Kesav Krishnan (UIUC)

Abstract: The Non Linear Schrödinger Equation (NLS) has been the subject of intense study by the Harmonic Analysis and PDE community. Primarily this is because it is one of the canonical examples of dispersive PDEs that have Soliton solutions. In this talk I will survey results for the discrete analogue of the focusing NLS, and the use of the discrete equation to construct invariant measures. I will conclude with a discussion of Sourav Chatterjee's work on resolving the Soliton resolution conjecture.

3:00 pm in 243 Altgeld Hall,Friday, October 8, 2021

Simplicial Localizations and How to Find Them

Doron Grossman-Naples (UIUC Math)

Abstract: Abstractly defining \(\infty\)-categorical localization is easy, but explicitly constructing it is hard. Following a series of papers by Dwyer and Kan, I will describe the construction known as the hammock localization and use it to obtain a clearer picture of some important \(\infty\)-categories.

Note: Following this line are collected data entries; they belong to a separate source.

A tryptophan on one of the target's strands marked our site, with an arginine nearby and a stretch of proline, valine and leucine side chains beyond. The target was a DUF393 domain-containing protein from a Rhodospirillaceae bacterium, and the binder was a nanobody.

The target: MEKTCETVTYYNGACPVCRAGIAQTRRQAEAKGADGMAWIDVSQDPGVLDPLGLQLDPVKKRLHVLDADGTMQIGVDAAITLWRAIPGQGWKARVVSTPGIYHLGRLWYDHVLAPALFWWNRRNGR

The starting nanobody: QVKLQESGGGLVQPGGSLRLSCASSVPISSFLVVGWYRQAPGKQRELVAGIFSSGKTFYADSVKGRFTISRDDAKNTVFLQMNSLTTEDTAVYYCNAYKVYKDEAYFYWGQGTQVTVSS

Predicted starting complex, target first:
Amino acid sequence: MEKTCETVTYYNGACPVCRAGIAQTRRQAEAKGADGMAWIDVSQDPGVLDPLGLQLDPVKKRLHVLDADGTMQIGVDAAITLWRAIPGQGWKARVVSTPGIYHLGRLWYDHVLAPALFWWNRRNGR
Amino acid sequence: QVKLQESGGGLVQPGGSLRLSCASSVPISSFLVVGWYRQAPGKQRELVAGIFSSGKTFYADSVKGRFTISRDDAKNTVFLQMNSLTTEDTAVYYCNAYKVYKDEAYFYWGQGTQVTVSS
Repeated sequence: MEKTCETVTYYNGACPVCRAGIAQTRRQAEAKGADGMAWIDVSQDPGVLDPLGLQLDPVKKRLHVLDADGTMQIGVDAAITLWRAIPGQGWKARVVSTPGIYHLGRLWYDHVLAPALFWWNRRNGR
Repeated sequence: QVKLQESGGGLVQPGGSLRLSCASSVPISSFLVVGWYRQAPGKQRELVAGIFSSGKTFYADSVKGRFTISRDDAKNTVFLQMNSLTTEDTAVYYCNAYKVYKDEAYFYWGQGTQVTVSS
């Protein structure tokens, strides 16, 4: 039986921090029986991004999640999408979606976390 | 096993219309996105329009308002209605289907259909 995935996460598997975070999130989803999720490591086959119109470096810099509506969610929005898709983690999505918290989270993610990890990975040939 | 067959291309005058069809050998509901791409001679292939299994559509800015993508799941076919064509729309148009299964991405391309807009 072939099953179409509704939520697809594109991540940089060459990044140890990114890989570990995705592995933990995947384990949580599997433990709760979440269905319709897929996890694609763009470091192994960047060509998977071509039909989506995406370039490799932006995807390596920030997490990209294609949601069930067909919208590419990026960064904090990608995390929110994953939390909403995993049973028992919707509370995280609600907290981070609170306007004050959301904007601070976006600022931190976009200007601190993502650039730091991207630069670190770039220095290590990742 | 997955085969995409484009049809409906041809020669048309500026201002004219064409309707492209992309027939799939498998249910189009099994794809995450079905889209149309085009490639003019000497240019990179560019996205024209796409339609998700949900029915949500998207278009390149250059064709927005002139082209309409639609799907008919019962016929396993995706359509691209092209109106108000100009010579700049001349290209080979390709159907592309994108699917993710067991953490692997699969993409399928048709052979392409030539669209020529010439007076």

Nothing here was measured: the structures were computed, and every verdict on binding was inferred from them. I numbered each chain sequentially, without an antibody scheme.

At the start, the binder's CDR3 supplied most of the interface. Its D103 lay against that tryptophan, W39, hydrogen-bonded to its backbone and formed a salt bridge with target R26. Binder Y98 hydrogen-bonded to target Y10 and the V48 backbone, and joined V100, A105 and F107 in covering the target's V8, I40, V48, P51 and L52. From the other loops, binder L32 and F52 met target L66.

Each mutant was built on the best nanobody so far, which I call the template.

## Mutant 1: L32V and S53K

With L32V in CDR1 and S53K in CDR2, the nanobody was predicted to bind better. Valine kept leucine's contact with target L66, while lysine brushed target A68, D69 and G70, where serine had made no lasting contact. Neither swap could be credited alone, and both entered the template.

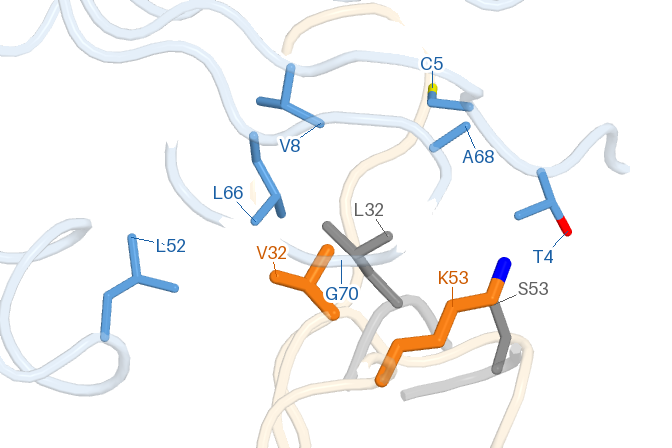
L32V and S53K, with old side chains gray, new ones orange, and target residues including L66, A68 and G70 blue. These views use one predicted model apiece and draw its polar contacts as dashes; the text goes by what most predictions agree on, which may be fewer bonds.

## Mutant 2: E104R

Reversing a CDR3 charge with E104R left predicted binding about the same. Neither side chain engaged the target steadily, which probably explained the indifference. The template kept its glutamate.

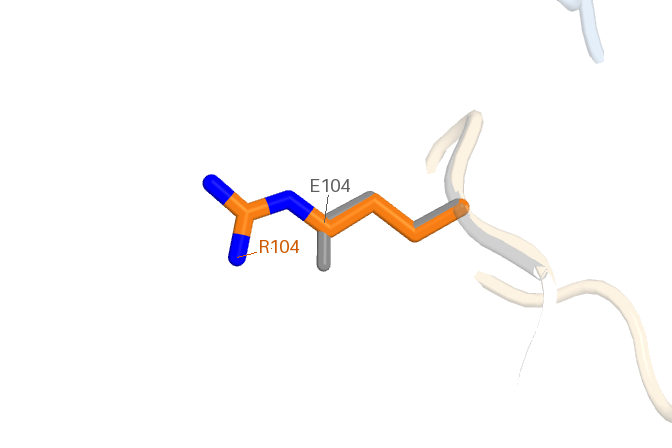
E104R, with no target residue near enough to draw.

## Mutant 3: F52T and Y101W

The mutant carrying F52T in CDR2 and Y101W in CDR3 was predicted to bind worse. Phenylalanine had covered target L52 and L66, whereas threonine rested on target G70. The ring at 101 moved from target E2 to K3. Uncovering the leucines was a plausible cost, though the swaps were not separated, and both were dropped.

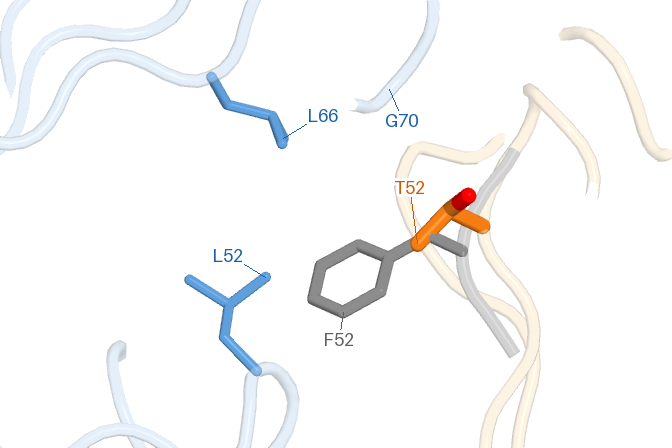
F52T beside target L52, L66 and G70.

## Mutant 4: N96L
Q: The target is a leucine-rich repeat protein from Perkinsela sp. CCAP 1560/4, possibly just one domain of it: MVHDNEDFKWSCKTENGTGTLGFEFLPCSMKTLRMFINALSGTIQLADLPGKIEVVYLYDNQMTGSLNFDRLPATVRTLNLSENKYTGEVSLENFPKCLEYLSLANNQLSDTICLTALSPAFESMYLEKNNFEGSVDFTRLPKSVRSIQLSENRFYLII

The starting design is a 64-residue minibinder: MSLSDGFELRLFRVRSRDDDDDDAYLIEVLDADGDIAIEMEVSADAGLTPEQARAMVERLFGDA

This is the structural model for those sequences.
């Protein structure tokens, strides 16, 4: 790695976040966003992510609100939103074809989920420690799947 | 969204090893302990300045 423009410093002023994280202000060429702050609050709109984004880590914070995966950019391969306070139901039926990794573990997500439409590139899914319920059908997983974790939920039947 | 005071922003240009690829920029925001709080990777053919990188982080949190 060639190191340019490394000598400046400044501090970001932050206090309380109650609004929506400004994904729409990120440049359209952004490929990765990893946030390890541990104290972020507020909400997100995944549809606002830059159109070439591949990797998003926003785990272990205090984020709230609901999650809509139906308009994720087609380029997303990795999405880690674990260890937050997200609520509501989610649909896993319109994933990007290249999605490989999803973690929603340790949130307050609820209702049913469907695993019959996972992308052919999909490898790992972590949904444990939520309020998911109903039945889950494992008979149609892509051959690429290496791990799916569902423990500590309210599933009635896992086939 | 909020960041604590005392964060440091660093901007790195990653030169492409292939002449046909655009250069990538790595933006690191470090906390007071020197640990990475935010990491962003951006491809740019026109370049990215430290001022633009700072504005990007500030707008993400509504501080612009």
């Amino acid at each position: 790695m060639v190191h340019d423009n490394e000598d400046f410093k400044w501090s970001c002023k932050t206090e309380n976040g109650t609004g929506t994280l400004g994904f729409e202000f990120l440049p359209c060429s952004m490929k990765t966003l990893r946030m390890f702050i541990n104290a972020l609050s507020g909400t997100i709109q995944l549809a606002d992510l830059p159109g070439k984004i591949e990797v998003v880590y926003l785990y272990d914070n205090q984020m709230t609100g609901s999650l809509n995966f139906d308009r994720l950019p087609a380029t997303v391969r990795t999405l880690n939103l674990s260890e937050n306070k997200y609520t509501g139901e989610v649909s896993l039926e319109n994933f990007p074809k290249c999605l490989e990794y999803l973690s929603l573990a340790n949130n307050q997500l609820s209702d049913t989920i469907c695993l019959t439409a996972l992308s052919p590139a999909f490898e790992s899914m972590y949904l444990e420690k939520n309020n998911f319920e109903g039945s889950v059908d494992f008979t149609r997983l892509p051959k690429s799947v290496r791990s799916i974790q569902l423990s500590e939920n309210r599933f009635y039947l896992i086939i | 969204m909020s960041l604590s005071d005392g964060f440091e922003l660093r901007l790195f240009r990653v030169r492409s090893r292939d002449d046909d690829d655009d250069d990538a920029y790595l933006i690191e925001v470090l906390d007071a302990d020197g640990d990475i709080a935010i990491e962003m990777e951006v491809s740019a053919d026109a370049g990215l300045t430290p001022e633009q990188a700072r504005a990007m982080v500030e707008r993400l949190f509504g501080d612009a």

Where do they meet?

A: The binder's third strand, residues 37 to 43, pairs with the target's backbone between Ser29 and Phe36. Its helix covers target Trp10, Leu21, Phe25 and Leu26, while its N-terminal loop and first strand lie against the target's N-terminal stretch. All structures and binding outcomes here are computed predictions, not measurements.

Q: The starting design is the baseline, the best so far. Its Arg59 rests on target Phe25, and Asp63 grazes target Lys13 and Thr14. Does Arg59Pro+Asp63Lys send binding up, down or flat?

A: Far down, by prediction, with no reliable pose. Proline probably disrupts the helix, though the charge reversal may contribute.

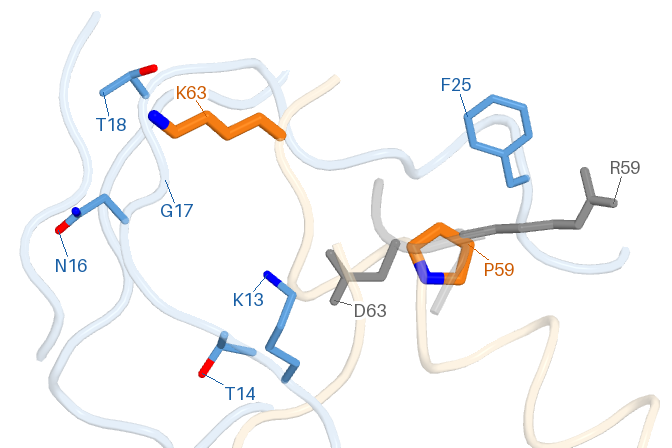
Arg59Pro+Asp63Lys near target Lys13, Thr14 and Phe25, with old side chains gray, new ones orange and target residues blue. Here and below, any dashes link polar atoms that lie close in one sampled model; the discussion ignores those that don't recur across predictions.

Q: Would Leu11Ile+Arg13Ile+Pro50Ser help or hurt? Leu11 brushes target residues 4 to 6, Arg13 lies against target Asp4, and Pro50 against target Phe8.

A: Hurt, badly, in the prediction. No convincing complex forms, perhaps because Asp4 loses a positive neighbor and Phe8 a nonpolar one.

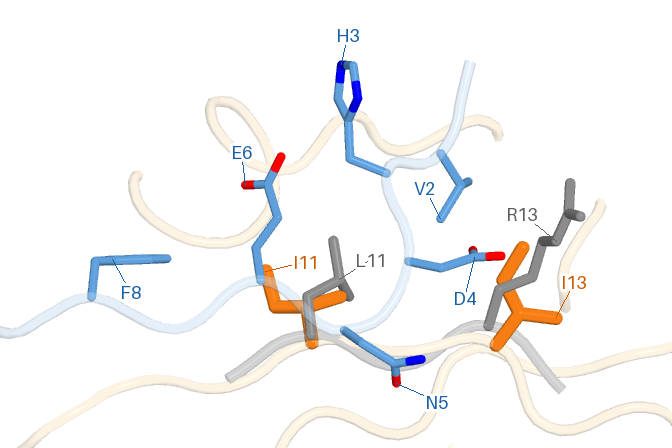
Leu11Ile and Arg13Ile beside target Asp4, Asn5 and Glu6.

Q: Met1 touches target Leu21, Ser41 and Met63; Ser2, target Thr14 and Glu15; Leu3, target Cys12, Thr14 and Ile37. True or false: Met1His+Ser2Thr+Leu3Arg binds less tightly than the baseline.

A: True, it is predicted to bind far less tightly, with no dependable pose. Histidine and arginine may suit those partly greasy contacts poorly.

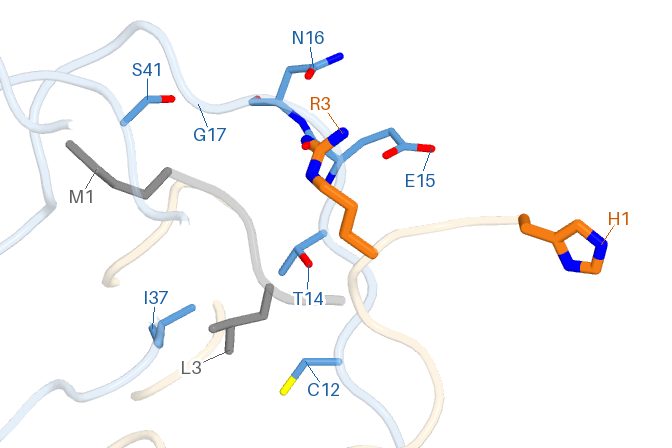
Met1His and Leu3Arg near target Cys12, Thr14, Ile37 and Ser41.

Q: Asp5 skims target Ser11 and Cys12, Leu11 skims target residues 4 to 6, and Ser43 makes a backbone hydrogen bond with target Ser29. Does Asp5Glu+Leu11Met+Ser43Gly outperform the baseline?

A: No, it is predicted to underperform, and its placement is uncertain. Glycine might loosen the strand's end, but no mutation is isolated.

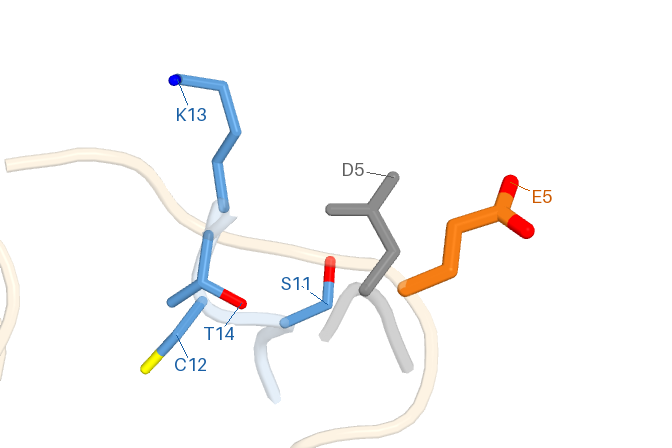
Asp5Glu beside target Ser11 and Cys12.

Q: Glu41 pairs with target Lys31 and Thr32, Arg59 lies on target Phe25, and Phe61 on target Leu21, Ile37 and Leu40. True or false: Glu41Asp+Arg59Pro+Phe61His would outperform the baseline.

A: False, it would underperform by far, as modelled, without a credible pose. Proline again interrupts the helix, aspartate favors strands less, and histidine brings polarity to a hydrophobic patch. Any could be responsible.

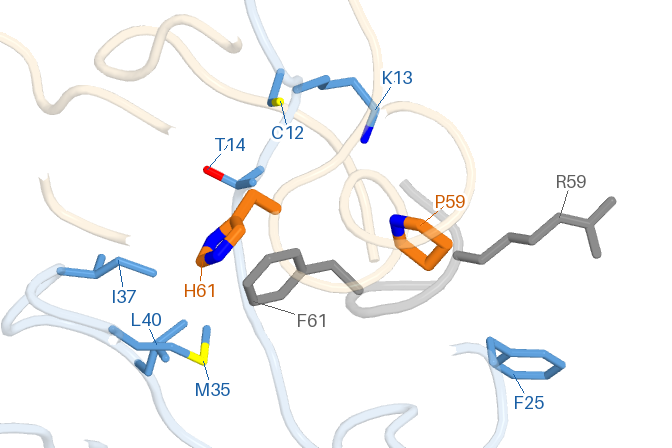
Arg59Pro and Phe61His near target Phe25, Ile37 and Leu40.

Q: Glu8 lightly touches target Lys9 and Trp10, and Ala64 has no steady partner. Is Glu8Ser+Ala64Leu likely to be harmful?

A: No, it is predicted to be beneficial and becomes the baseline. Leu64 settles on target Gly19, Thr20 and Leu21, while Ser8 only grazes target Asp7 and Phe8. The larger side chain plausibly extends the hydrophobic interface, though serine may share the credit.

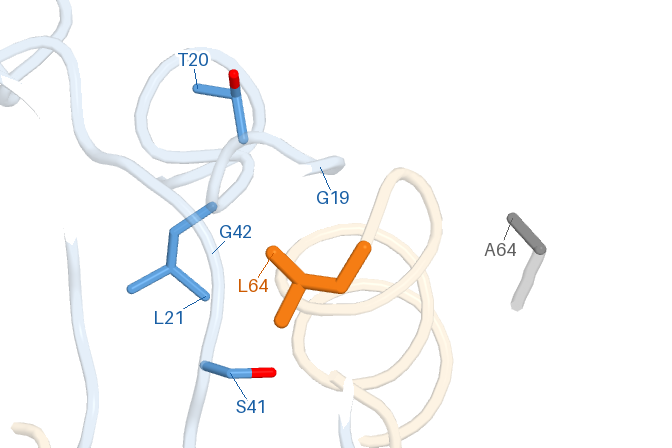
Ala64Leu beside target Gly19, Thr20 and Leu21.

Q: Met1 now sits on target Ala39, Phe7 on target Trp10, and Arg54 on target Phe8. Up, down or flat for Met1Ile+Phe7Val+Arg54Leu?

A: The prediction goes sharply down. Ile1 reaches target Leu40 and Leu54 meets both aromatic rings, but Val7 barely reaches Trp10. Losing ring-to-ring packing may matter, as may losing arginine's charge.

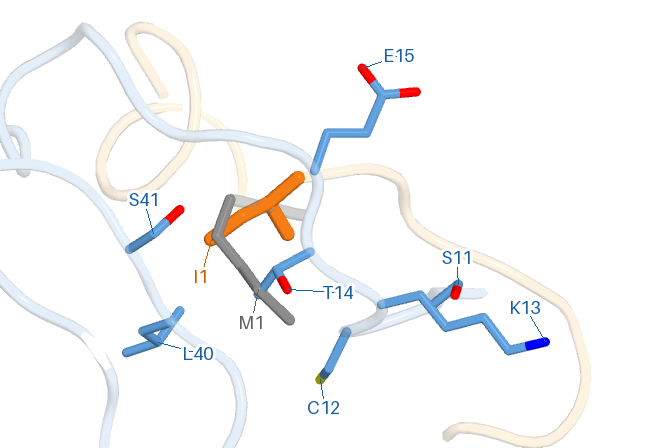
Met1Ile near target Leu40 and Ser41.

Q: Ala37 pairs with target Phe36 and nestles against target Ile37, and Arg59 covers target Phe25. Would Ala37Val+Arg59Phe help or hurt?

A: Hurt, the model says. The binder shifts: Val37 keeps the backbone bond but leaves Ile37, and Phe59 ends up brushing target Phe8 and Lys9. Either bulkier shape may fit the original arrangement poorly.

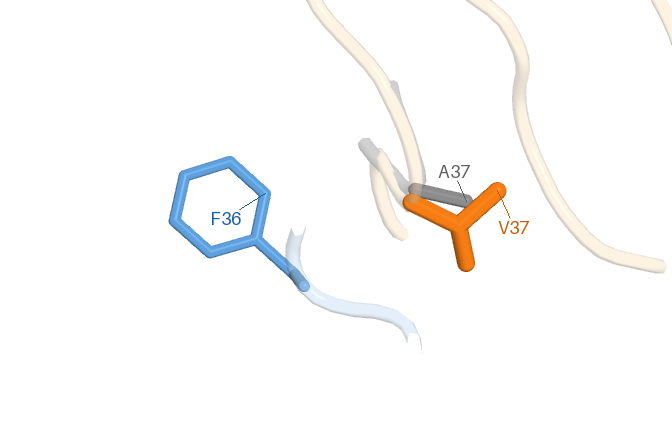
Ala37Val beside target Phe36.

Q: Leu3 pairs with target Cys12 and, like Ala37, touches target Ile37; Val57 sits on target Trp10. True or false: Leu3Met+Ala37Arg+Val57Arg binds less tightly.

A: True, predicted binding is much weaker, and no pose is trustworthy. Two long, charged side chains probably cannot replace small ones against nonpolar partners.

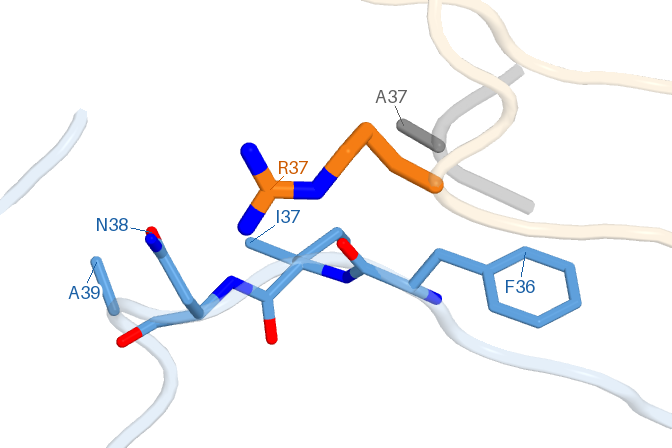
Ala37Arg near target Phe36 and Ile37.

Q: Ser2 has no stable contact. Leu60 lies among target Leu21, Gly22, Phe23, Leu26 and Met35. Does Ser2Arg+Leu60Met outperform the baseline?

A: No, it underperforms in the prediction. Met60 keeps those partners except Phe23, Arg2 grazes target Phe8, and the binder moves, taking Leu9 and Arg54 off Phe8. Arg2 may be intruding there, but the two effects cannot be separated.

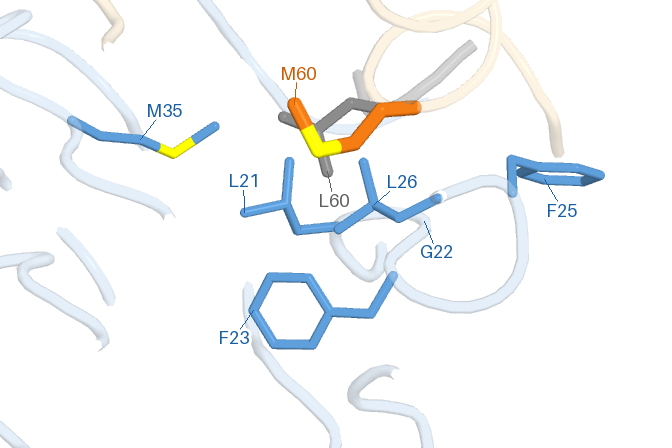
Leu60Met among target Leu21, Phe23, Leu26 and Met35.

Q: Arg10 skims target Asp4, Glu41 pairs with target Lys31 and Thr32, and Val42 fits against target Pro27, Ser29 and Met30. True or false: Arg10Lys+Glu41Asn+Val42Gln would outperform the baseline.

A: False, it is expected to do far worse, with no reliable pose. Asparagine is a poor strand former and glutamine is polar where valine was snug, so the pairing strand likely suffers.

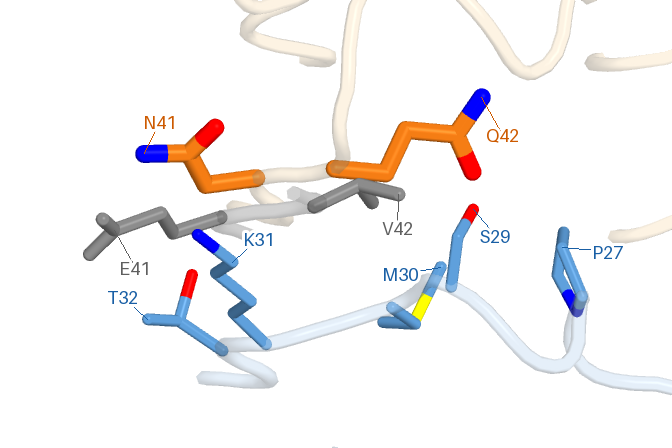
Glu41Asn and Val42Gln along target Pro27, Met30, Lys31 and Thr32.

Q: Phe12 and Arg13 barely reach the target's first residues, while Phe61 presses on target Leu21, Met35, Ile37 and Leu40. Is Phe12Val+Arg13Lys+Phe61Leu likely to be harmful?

4:00 pm in Altgeld Hall 347,Friday, October 8, 2021

An Introduction to Geometric Quantization

Levi Poon (UIUC)

Abstract: The notion of quantization has its origin in physics, where we seek to relate classical systems to their quantum counterparts. It turns out that the mathematical structures of classical and quantum mechanics are surprisingly similar, despite their apparent differences, and it is possible to formalize and (greatly) generalize the process of quantization to a large class of symplectic manifolds. Geometric quantization is one such approach, with interesting connections to representation theory. In this talk, I will give an introduction to geometric quantization. If time permits, I will discuss some interesting questions inspired by this construction. No backgrounds in physics or symplectic geometry will be assumed.